TASK STATEMENT
Skipping all pictures, please restate word for word the lines from the one that contains "R66Q near target A113, D114 and L117." through the last line of the entries.

*** Opening of SOURCE DATA ***

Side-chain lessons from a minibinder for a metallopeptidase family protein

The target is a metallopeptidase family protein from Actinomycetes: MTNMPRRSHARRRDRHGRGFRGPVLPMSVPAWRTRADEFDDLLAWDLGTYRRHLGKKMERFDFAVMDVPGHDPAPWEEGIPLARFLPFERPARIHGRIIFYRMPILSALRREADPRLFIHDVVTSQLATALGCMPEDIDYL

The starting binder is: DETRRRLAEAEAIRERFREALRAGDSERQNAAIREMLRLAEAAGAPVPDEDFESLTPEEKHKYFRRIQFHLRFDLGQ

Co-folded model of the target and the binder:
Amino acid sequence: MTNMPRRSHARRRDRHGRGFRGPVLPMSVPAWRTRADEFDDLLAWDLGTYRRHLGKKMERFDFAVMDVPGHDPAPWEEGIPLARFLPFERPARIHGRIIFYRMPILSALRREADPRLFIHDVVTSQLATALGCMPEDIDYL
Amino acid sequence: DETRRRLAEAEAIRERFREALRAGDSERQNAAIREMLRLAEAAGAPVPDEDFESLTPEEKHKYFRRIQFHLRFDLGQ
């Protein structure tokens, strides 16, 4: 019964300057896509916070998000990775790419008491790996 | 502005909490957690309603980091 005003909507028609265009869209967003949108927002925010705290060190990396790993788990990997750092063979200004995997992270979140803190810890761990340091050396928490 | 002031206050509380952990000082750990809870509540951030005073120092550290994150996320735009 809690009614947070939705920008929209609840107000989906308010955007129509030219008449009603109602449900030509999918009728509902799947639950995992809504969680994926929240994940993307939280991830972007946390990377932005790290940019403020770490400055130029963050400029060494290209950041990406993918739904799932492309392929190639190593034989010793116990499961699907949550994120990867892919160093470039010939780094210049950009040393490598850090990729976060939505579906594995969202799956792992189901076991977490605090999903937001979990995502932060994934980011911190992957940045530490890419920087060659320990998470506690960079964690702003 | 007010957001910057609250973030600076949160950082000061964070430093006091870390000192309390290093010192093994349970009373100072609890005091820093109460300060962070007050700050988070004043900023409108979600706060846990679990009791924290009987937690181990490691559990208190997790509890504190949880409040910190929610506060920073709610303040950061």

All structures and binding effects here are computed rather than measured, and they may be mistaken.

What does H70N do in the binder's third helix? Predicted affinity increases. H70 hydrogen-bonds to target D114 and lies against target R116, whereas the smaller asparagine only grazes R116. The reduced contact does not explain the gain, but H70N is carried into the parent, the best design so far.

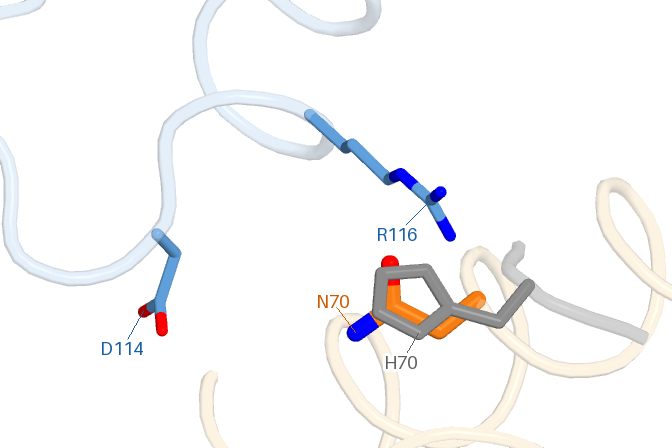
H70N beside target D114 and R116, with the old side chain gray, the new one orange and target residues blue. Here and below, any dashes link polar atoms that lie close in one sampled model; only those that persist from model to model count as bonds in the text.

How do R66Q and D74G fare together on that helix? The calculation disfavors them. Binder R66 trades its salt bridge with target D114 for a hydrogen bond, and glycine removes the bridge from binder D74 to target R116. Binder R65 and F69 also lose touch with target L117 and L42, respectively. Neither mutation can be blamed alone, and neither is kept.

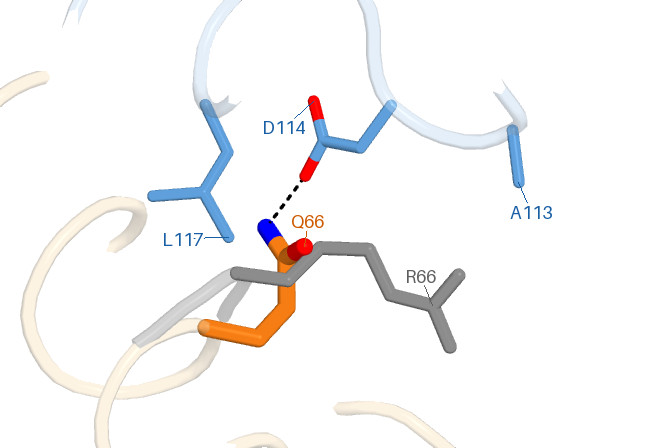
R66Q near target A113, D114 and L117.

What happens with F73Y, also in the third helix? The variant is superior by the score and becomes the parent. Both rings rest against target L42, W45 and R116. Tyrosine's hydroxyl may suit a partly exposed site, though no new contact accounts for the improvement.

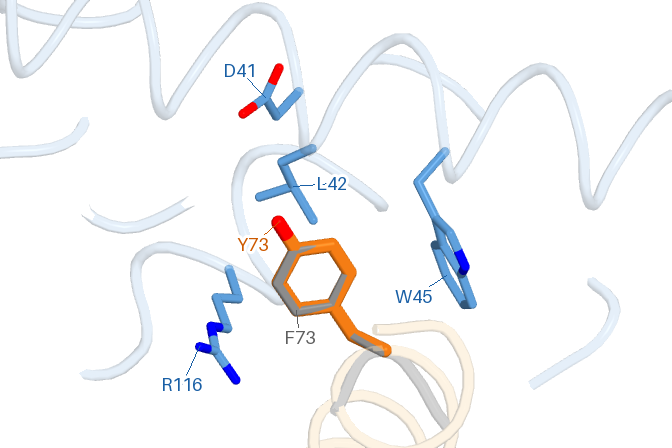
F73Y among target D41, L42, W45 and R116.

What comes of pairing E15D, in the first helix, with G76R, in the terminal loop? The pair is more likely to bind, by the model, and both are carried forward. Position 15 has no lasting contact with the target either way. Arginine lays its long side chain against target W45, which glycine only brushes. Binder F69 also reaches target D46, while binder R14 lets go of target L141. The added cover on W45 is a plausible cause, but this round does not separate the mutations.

*** Close of SOURCE DATA ***

RESULT
R66Q near target A113, D114 and L117.

What happens with F73Y, also in the third helix? The variant is superior by the score and becomes the parent. Both rings rest against target L42, W45 and R116. Tyrosine's hydroxyl may suit a partly exposed site, though no new contact accounts for the improvement.

F73Y among target D41, L42, W45 and R116.

What comes of pairing E15D, in the first helix, with G76R, in the terminal loop? The pair is more likely to bind, by the model, and both are carried forward. Position 15 has no lasting contact with the target either way. Arginine lays its long side chain against target W45, which glycine only brushes. Binder F69 also reaches target D46, while binder R14 lets go of target L141. The added cover on W45 is a plausible cause, but this round does not separate the mutations.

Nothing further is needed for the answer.